In this stage of the sales funnel, nature leads through email marketing campaigns and newsletters with content that is personalized. The idea is to give value to the leads and further establishing your brand as an authority in their minds without trying to sell to them.

Interest stage of the sales funnel

You need to tailor your message based on the links they click on in your blog posts, email campaigns, and the posts they engage with the most.

Using email analytics, segment leads by interest, age, gender, industry e.t.c and send messages according to the personas created.

Use re-targeting to place ads in front of those who have already visited your site and make offers to try to move them to the next stage of the funnel.

Above all, maintain a relationship that positions you as an expert providing valuable information more than a salesman eager to place a sale.

Stage 3: Consideration

At this point in the funnel, the leads are qualified leads. This is based on browsing behavior, the content they have interacted with or information they have provided that categorizes them as potential customers.
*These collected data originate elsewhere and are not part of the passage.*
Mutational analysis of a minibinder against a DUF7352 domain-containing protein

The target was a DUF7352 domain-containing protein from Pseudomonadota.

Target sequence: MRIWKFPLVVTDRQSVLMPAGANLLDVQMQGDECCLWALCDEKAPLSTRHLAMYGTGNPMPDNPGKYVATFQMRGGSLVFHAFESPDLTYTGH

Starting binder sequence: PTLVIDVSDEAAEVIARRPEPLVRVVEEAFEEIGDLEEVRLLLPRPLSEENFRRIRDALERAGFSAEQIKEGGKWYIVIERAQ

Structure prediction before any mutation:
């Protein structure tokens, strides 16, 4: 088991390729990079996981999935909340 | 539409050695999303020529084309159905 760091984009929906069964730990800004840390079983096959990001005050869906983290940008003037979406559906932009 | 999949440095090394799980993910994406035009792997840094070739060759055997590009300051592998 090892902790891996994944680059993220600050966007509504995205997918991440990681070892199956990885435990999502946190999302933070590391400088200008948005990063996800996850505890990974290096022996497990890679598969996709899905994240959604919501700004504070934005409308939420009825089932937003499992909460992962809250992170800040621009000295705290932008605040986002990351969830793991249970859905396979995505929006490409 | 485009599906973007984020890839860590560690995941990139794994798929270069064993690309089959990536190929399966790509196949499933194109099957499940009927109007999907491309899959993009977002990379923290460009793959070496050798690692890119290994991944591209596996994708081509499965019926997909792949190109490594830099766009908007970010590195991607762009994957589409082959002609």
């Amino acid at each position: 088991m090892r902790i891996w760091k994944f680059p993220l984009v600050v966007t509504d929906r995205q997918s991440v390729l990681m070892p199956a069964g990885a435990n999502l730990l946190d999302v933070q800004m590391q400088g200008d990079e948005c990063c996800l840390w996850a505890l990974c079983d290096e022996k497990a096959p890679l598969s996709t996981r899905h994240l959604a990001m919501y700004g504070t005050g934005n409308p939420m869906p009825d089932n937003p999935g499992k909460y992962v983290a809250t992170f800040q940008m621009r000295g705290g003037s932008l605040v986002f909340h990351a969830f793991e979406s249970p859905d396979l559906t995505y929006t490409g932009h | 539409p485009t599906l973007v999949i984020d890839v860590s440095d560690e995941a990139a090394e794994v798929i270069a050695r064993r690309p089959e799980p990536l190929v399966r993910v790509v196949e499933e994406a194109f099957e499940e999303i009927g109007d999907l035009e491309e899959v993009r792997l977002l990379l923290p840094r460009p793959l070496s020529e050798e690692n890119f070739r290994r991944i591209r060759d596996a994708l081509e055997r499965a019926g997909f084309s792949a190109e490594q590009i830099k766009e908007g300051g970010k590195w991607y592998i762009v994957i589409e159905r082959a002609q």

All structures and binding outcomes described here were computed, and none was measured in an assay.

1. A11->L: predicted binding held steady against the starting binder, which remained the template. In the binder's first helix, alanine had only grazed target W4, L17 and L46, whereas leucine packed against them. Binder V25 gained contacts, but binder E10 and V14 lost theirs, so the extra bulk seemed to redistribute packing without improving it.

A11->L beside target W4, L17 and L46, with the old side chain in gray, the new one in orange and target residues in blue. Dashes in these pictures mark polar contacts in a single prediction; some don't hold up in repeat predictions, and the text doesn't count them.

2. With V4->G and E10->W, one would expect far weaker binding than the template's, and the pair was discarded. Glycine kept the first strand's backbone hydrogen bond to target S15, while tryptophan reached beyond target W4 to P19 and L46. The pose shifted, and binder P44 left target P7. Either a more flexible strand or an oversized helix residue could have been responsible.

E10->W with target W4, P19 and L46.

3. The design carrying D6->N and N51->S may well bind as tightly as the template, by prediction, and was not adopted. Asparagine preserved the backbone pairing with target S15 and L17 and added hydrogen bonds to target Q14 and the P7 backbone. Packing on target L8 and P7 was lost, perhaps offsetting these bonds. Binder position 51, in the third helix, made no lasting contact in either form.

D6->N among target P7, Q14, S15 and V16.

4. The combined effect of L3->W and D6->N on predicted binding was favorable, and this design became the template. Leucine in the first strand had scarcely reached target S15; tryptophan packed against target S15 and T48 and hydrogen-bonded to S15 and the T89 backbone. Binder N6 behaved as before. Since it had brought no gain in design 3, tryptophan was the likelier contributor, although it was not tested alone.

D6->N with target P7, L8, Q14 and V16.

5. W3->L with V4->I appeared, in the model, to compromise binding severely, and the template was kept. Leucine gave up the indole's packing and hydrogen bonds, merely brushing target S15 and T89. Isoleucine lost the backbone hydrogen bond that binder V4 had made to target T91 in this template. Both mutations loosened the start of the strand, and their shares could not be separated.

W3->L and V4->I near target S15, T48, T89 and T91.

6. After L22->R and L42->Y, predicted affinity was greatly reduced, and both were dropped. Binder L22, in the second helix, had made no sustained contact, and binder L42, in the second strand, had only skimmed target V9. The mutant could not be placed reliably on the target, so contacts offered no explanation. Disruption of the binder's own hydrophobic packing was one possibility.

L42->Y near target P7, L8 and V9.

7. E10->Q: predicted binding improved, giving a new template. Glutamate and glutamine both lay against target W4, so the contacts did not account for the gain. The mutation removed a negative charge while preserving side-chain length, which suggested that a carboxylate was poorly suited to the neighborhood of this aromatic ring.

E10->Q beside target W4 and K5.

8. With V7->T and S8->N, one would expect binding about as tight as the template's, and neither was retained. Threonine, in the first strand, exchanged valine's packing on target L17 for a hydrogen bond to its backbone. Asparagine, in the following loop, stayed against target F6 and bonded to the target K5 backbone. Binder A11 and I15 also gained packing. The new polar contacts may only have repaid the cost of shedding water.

Consideration stage of the sales funnel illustration

Once you figure out their main interests, send a case study, testimonial, free demo, or offer a consultation.

Having chat support allows for answering any questions they may have while browsing your site.

Stage 4: Intent and Evaluation

To get to the Intent stage of the sales funnel, the prospects must have demonstrated a desire to purchase.

Evaluation sales funnel stage illustration

The qualification could be as a result of placing an item in the shopping cart, after a demo, in chart support e.t.c.

Sales need to work with marketing to nature the decision-making process. Showing the buyer that they are making the right choice. Tactics like FOMO and creating a sense of urgency e.g expiring offer timers can help tip the prospect over into the purchase part of the funnel.

Purchase

At this point the prospect has made up their mind to buy.

Purchase stage of the sales funnel illustration

Your work is not done yet, you should provide an overall pleasant experience by setting up the new client to succeed.

A few things to do at the purchase stage of the sales funnel are:

  • Setup auto email follow-ups to make the onboarding processes easier. Provide documentation on the use of your product.
  • Ask for feedback and reviews if the process was smooth. The goal here is to create repeat clients and pull in more leads through referrals.
  • Reduce abandoned cart incidences. According to annexcloud abandoned cart statistics, 50% - 80% of e-commerce shoppers abandon shopping carts.

61% of shoppers abandon carts because of extra costs e.g shipping fees, Forcing users to create accounts contributes 35% of abandoned carts, 80% will not make the purchase at all if the return policy is not satisfactory.

How minimize abandoning of the funnel at purchase stage.

  • Use follow up emails for abandoned carts.
  • Have badges on the site that instill a sense of security to the buyer.
  • Make sure the site is using a secure https protocol.
  • Add social proof and testimonials on the purchase page to re-assure the buyer of the value they are about to get.

Supercharging your sales funnel with Lean funnels.

Lean Funnels are more flexible and are funnels of choice for maximizing sales in websites.

Sales funnel upsell and downsell

These use hacks and physiological techniques to focus on what converts then maximizing it with impulse buying by offering up-sells, down-sells, and cross-sells depending on the user's action.

These funnels are more aggressive and tend to minimize abandoning carts due to high prices while at the same time allowing for more purchases using impulse buying techniques.